Our CCC Fluency and Voice Disorders 2 practice test targets these specific content areas with Praxis-style questions.
The CF is 36 weeks of at least 35 hours per week of clinical work (or a proportionally longer part-time equivalent). Your CF Mentor must hold a current CCC-SLP, and you're required to have regular mentoring contacts throughout the fellowship period.
The CF isn't just a waiting period โ it's explicitly designed to develop clinical competence and independence. Your mentor evaluates your skills across knowledge, skills, and clinical activities using the Clinical Fellowship Skills Inventory (CFSI).
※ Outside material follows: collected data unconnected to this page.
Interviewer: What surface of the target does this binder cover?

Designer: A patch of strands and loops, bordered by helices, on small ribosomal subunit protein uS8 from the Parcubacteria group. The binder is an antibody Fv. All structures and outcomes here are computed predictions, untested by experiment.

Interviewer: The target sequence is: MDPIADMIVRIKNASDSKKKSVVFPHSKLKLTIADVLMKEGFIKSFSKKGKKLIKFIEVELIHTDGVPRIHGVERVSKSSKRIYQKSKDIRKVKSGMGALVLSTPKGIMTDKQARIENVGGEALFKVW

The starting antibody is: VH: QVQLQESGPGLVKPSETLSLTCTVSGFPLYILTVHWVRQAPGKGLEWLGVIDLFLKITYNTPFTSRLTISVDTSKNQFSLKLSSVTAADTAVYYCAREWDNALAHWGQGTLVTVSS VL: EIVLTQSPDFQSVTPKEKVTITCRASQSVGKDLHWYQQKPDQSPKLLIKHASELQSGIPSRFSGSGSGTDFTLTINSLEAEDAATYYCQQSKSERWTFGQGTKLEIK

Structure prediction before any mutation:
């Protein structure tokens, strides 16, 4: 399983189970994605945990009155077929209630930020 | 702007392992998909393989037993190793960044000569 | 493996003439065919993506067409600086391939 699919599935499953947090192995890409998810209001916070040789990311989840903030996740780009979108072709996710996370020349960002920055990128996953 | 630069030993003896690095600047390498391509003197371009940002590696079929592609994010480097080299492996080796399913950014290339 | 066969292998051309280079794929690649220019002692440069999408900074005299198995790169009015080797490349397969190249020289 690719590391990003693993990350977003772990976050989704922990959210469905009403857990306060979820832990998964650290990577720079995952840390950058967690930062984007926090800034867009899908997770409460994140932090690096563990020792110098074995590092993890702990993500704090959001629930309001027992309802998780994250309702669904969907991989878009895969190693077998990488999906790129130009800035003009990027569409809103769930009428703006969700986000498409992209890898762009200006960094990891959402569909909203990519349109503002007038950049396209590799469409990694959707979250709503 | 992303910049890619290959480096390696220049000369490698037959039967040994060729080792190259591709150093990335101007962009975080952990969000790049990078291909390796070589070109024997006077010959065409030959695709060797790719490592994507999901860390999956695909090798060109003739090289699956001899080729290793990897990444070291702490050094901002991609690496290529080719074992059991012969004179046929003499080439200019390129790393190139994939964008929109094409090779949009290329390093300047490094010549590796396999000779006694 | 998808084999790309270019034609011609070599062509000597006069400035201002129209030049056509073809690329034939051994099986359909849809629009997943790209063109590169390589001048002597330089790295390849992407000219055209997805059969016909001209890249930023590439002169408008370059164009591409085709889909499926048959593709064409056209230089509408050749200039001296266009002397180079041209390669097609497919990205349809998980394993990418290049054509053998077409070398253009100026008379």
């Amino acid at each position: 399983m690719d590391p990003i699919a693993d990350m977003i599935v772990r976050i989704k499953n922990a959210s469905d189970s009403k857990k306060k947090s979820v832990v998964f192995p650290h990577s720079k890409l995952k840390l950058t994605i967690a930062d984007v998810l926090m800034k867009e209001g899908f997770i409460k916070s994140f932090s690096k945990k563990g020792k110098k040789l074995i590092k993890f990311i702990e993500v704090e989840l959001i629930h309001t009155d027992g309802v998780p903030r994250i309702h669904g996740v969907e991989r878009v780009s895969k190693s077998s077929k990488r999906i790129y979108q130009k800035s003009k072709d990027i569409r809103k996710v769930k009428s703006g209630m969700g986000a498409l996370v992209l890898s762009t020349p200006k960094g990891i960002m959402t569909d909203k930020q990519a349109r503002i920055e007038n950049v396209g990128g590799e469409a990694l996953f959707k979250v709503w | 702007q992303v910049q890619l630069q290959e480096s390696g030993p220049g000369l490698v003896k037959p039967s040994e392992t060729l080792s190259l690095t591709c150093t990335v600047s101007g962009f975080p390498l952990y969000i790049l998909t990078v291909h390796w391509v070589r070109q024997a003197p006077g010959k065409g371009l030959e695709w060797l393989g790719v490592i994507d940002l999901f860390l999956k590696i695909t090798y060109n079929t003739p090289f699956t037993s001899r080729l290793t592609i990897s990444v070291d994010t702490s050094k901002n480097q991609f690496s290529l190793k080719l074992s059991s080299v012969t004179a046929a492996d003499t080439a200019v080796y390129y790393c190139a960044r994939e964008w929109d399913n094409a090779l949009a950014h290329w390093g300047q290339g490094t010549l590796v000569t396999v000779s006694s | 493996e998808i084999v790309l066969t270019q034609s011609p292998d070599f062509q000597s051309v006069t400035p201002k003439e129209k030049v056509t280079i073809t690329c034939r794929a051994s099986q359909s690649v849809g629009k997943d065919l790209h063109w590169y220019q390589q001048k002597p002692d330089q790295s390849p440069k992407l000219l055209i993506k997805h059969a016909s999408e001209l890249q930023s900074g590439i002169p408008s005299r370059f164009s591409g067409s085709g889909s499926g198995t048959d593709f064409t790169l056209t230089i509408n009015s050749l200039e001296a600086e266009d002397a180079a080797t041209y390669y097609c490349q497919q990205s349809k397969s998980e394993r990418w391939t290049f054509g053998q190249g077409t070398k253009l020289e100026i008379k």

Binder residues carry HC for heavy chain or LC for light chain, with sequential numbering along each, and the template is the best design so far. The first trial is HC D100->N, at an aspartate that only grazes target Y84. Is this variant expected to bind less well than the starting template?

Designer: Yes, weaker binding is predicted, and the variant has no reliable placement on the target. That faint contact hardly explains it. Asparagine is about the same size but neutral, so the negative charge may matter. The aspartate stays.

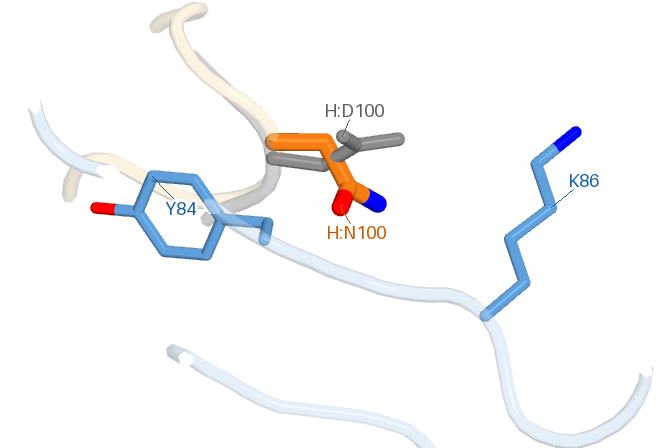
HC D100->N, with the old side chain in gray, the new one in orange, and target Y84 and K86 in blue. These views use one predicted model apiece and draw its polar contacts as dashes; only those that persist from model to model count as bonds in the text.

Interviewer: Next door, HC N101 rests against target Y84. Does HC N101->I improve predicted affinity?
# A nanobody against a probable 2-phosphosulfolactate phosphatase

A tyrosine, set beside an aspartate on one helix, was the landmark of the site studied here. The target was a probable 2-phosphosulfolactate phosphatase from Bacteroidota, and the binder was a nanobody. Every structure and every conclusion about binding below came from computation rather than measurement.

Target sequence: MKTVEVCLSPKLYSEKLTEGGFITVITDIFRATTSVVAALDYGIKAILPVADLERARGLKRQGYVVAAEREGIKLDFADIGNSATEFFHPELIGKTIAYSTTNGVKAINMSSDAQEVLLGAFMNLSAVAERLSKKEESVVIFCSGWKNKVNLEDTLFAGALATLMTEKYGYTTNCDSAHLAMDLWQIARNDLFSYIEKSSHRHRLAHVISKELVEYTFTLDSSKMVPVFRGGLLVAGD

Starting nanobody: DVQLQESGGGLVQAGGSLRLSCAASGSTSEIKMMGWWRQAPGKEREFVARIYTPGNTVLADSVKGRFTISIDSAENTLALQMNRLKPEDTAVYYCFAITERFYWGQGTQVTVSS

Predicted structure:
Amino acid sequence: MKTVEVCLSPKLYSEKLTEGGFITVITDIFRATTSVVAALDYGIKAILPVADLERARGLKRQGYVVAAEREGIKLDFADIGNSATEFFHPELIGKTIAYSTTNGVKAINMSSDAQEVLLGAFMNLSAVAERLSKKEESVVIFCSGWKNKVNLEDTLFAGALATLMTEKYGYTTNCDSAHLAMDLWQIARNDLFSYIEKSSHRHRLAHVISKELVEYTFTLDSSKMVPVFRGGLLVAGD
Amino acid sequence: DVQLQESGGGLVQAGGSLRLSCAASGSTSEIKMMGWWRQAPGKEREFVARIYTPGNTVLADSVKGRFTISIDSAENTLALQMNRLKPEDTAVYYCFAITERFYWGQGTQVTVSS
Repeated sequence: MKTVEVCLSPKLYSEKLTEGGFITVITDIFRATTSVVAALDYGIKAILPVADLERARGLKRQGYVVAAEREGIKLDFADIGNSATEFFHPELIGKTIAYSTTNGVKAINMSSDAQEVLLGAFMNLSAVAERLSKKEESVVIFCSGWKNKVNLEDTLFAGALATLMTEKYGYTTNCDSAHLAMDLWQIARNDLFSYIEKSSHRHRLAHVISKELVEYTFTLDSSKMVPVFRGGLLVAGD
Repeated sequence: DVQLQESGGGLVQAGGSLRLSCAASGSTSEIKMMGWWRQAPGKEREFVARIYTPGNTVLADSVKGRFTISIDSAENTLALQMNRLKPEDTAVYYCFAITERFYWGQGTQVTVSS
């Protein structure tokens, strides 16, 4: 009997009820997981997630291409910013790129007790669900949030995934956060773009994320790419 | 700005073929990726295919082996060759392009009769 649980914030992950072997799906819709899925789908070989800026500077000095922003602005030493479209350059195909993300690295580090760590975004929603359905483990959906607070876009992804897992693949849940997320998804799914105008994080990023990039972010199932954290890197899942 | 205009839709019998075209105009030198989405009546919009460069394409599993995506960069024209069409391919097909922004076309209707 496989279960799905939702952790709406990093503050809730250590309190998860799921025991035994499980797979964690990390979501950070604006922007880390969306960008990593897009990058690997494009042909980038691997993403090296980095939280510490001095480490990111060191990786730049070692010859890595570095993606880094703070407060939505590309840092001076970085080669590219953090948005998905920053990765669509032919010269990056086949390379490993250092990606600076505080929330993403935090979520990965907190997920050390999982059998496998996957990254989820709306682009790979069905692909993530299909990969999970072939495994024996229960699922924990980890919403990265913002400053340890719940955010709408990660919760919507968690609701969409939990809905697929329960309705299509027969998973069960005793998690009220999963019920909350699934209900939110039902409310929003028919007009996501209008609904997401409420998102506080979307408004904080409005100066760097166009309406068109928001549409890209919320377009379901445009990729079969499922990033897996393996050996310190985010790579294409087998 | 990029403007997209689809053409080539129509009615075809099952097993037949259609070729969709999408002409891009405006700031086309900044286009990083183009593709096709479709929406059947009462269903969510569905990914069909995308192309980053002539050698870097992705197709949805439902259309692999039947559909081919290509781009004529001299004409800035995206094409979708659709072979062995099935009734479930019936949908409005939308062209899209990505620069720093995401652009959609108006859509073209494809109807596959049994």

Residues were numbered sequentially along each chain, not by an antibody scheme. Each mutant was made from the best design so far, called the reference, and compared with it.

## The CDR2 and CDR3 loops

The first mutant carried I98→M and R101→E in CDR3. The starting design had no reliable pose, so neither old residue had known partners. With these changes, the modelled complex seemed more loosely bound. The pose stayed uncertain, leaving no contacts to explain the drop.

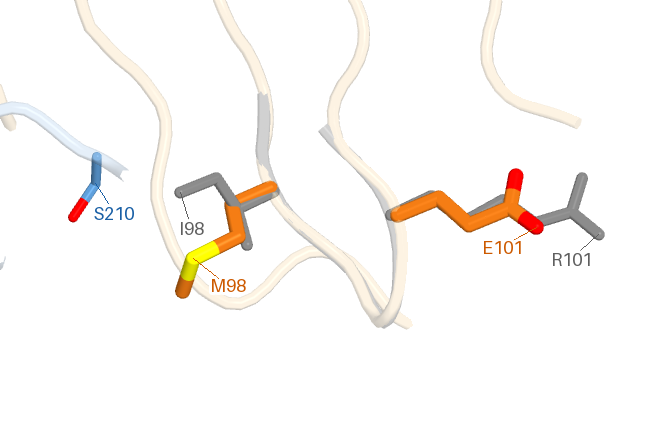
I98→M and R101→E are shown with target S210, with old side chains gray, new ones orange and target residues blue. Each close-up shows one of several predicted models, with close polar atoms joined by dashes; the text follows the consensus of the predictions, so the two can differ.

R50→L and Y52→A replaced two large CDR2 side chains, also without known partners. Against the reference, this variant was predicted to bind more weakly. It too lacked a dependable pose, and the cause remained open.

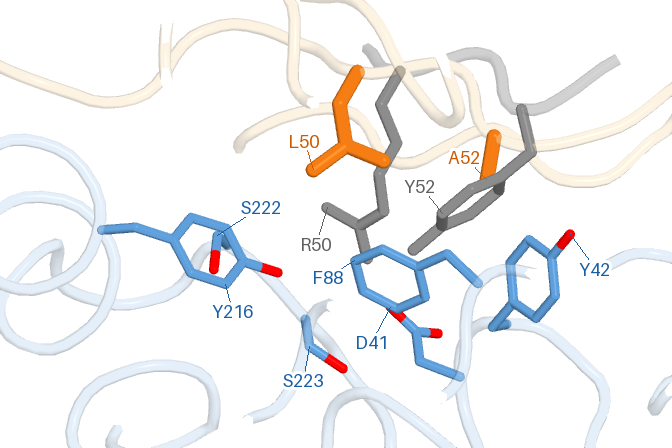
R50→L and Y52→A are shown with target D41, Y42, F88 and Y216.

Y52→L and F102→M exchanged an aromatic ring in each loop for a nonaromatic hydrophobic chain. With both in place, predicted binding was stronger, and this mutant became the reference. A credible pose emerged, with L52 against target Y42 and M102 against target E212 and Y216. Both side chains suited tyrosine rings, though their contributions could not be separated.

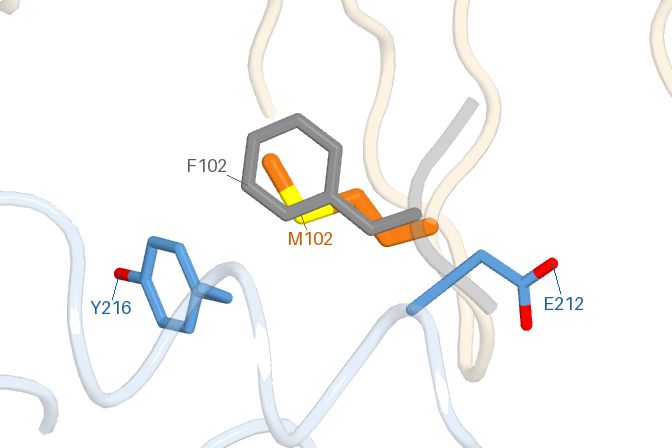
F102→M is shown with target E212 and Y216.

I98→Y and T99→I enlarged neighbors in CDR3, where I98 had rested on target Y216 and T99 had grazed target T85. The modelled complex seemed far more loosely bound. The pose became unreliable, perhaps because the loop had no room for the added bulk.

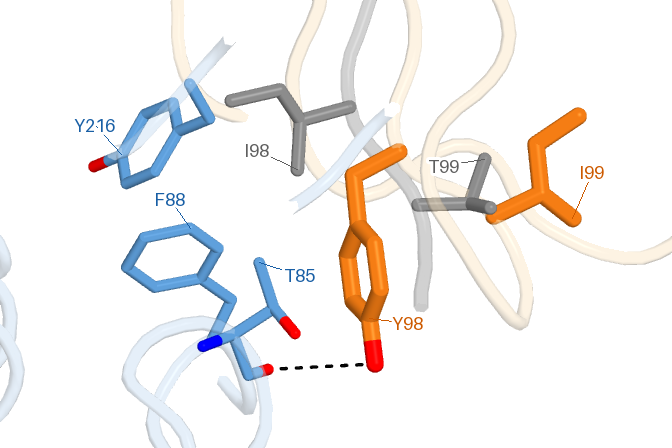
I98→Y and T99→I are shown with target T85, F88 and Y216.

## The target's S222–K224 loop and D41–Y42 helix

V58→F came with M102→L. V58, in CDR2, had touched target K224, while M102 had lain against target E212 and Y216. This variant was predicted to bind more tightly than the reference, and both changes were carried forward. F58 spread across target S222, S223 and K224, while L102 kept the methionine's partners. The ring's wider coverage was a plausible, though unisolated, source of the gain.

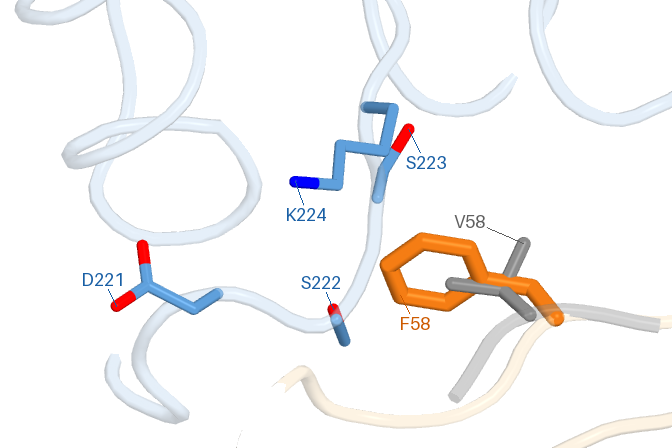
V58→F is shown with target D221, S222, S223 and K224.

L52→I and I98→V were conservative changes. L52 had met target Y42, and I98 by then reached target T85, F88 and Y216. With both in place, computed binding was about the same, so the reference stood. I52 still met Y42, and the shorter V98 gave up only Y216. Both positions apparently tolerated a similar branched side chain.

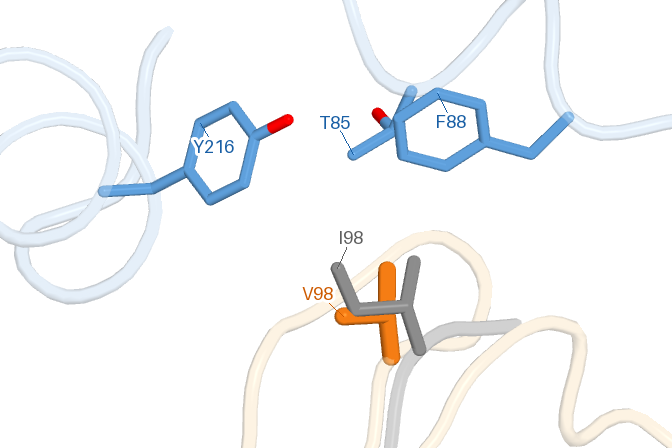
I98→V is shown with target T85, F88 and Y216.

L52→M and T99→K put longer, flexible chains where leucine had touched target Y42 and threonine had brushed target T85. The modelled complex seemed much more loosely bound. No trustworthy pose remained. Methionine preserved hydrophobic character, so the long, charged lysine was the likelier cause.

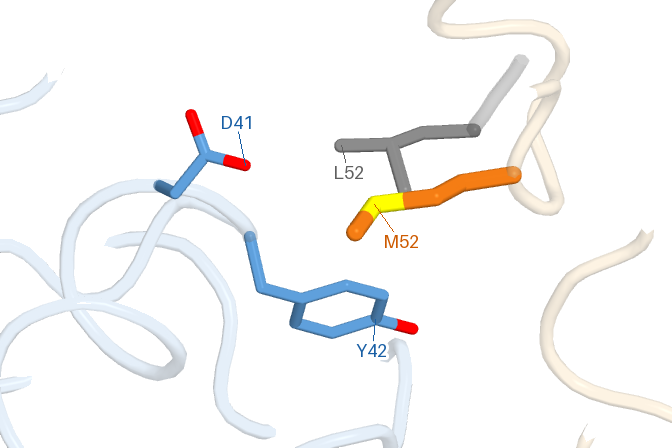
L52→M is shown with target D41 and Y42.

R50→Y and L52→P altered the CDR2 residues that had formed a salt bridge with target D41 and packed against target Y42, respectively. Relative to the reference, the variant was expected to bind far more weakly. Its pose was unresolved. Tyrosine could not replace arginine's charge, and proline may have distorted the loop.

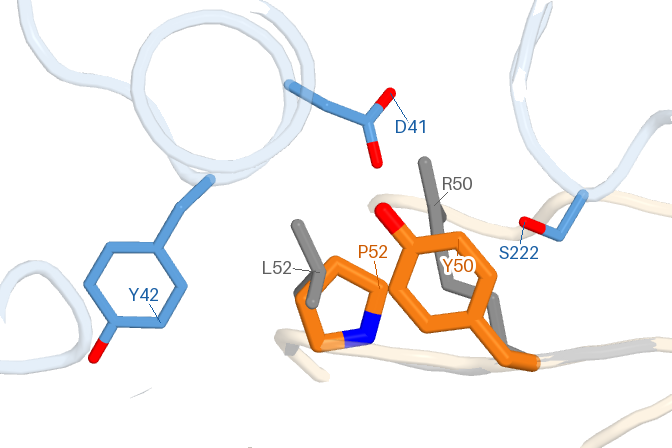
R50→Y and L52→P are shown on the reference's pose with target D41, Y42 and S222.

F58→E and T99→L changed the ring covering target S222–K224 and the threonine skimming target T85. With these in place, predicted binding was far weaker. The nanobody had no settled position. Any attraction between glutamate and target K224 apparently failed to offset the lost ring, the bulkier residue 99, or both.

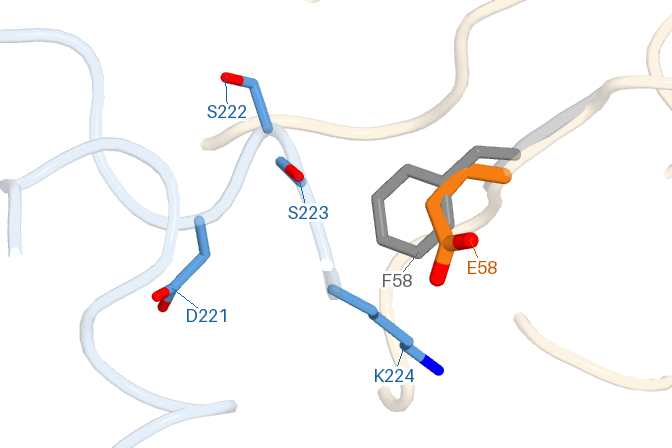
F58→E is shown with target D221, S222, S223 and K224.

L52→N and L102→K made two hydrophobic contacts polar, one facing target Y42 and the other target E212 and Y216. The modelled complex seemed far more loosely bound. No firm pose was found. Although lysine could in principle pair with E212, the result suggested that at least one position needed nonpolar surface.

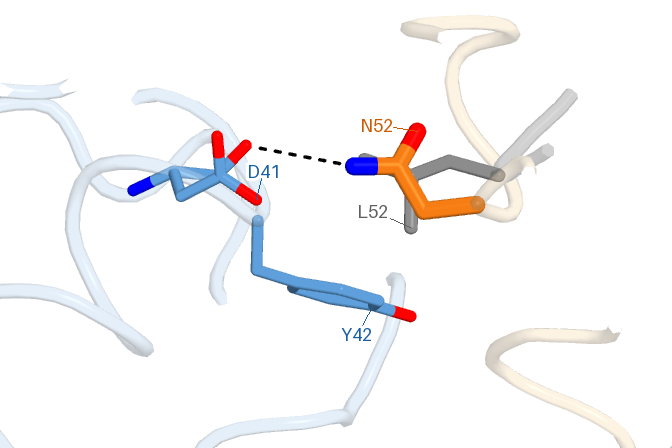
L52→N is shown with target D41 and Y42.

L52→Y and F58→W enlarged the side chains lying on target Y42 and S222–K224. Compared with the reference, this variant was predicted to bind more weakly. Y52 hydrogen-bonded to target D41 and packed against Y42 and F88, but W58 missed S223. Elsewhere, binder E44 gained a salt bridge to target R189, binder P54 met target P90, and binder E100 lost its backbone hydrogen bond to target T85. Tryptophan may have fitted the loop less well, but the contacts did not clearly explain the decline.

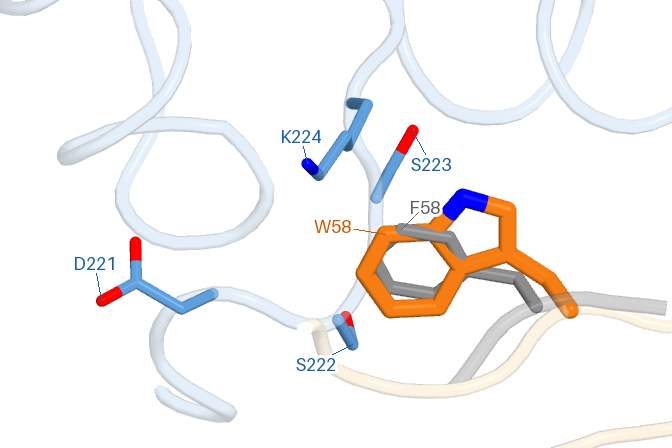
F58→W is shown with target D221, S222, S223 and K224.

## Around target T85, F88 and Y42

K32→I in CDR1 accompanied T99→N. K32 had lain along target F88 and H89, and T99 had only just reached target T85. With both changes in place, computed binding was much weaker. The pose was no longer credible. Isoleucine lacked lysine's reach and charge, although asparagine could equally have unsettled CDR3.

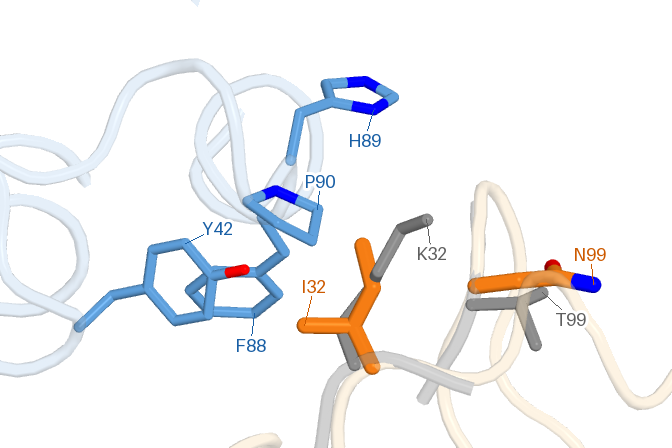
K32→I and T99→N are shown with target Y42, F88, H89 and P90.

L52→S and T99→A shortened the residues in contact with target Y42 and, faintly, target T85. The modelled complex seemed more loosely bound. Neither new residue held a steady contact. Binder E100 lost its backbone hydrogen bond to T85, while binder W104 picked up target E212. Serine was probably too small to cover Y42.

At the end of the CF, you submit paperwork to ASHA documenting completion, and your CCC is then awarded.
Common CF settings: hospital inpatient and outpatient, school districts, private practice, skilled nursing facilities, and early intervention programs. Hospital settings tend to offer the broadest exposure to medical complexity (dysphagia, neurogenic disorders, TBI); schools provide intensive pediatric language and articulation exposure. Many new SLPs seek CF positions that complement their graduate school clinical experiences.
The CCC-SLP is a professional credential; state licensure is a legal requirement. They're closely aligned โ most states require the Praxis exam and education standards very similar to ASHA's CCC requirements โ but they're separate. You need state licensure to practice; CCC is optional but professionally expected in most settings.
Some settings explicitly require CCC: private insurance billing often requires CCC-SLP credentials for reimbursement. Schools sometimes accept educational certification in lieu of CCC. Hospitals and healthcare systems almost universally hire CCC-SLP clinicians.
The overlap between ASHA's CCC-SLP credential and state licensure requirements is high, but candidates should understand both requirements for their specific practice state.
The CCC-SLP requires demonstrated clinical competence โ not just passing an exam. But the Praxis exam is the objective gateway to certification, and thorough content mastery is what makes you effective in both the exam and the clinical fellowship.
Our CCC practice tests cover every major disorder category: language disorders in children and adults, speech sound disorders, fluency and voice, swallowing and feeding, and cognitive-communication. Each test uses case-style and knowledge-based questions that mirror the Praxis format.
Start with our free CCC Practice Test for a comprehensive baseline, then drill specific domains with our disorder-specific tests. Use our CCC practice test PDF for printable study materials. Combined with your graduate coursework and clinical exposure, this targeted practice is how you walk into the Praxis confident and prepared. Check our CCC-SLP certification guide for the full requirements breakdown and timeline planning.